En 1973, que fue cuando los dioses iniciaron su operación contra Onassis con la muerte de su hijo Alejandro por accidente de avión privado, el matrimonio ya hacía aguas mayores. Jacqueline pidió el divorcio y regresó a Estados Unidos para llevar en Nueva York una vida intelectual y respetable, con parejas discretas. Onassis murió de cáncer en 1975, devastado por la desaparición de su primogénito y sin saber que su hija restante, Cristina, en un futuro todavía lejano aparecería muerta en una bañera.

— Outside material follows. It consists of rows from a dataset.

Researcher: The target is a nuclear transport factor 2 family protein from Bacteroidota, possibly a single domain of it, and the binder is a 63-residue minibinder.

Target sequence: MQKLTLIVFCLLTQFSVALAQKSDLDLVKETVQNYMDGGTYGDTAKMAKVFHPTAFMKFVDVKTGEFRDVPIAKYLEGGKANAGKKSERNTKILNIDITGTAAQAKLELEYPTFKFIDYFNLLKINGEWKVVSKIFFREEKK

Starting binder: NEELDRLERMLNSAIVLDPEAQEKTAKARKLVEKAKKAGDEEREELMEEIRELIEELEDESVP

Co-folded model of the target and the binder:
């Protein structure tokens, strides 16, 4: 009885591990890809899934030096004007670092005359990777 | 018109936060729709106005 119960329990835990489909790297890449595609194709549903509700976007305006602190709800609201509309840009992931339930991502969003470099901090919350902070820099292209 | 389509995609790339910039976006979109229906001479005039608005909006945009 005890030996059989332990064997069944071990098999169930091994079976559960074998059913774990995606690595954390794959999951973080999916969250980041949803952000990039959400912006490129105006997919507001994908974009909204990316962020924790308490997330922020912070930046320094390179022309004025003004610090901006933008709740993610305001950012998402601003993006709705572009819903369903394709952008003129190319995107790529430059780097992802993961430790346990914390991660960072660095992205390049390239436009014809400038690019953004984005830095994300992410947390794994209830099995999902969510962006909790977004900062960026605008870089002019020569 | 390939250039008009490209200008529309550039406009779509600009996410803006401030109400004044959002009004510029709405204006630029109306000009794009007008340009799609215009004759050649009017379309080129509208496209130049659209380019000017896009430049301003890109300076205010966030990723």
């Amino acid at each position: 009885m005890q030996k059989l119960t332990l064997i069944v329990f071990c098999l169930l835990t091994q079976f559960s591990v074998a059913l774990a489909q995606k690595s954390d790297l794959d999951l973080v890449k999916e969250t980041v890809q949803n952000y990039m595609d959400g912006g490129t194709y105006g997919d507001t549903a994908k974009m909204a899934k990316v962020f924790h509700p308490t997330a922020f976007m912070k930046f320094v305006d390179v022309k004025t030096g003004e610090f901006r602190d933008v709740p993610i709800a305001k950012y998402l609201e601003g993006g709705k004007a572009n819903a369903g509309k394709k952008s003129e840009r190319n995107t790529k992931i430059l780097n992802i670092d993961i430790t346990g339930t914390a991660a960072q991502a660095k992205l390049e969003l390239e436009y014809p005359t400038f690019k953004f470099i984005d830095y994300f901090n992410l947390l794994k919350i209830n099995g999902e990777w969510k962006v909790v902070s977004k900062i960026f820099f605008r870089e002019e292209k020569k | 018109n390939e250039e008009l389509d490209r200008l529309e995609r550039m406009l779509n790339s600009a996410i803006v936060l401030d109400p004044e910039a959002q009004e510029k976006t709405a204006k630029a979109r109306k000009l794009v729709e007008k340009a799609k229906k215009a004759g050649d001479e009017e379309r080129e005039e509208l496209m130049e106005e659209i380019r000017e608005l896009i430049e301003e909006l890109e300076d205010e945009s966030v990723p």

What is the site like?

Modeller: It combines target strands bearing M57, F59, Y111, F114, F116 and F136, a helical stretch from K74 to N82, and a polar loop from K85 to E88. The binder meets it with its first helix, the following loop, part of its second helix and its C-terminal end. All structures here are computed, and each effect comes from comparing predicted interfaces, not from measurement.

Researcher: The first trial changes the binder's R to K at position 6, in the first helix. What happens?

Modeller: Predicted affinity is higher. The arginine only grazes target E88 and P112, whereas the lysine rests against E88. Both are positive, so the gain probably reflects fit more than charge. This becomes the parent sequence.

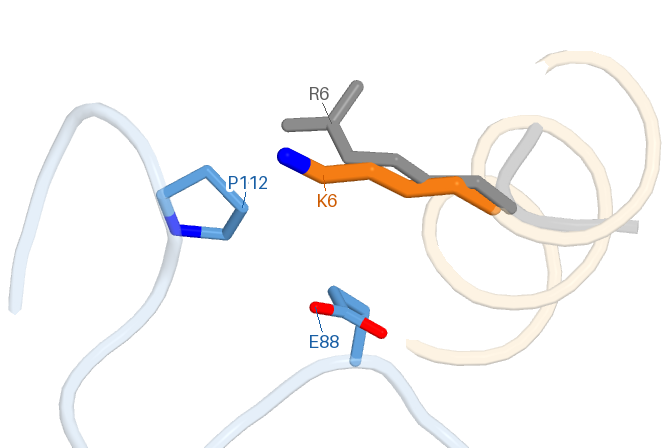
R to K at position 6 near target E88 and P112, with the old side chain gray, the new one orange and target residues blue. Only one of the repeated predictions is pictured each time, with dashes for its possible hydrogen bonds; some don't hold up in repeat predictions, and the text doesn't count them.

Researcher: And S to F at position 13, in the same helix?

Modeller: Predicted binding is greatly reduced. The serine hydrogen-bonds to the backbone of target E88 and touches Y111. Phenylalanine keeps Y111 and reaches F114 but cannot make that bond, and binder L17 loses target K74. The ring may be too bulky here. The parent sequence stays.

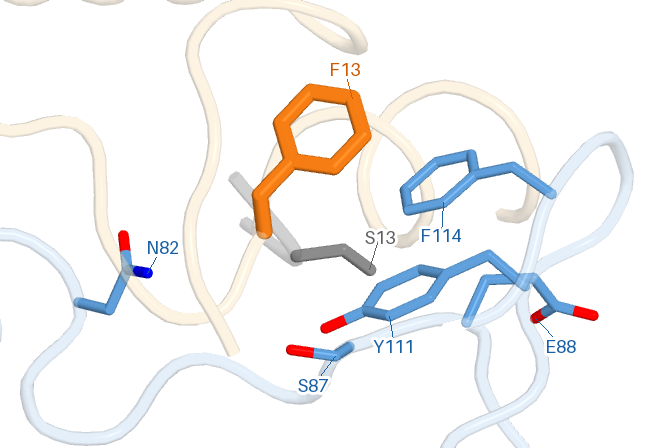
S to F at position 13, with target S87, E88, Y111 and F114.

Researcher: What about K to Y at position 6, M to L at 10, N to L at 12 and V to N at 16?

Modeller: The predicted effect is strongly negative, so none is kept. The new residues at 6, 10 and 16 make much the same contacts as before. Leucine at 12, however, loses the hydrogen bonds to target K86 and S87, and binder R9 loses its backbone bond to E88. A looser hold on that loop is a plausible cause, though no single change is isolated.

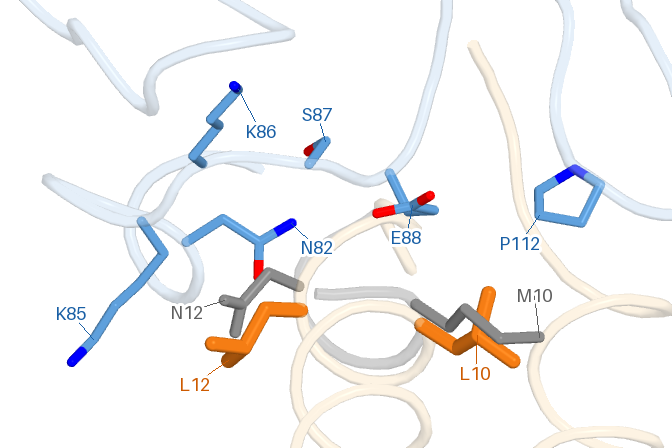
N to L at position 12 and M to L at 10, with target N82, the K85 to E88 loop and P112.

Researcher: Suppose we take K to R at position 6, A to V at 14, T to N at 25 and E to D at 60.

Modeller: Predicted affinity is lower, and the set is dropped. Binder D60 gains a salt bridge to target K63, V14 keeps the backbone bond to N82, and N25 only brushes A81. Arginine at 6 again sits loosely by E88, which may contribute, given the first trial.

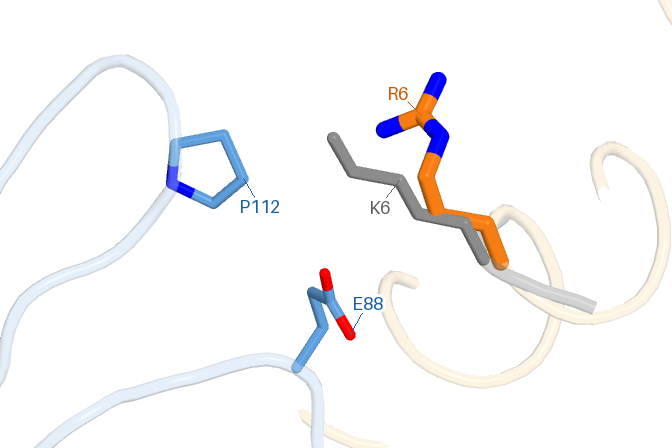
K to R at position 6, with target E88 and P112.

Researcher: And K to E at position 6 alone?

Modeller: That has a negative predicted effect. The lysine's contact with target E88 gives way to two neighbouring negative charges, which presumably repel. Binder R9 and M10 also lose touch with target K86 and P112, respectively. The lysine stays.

Hasta su muerte, ocurrida en 1994, Jacqueline siempre se refirió a John cuando decía "mi esposo". Onassis -de quien recibió no pocos millones cuando se dirimió la disputa por su herencia- no formaba parte de las cosas importantes de su vida. Tampoco estas fotos. El entero episodio debía de hacerle gracia, sobre todo en lo que respecta al bolsillo.

Pero tenían algo en común. El hijo de Jackie, John jr., fallecería también a causa de un accidente con su avión privado.

Entre todos, tuvieron vidas ejemplares. Como si hubieran sido diseñadas para que los comunes mortales no envidiemos su destino.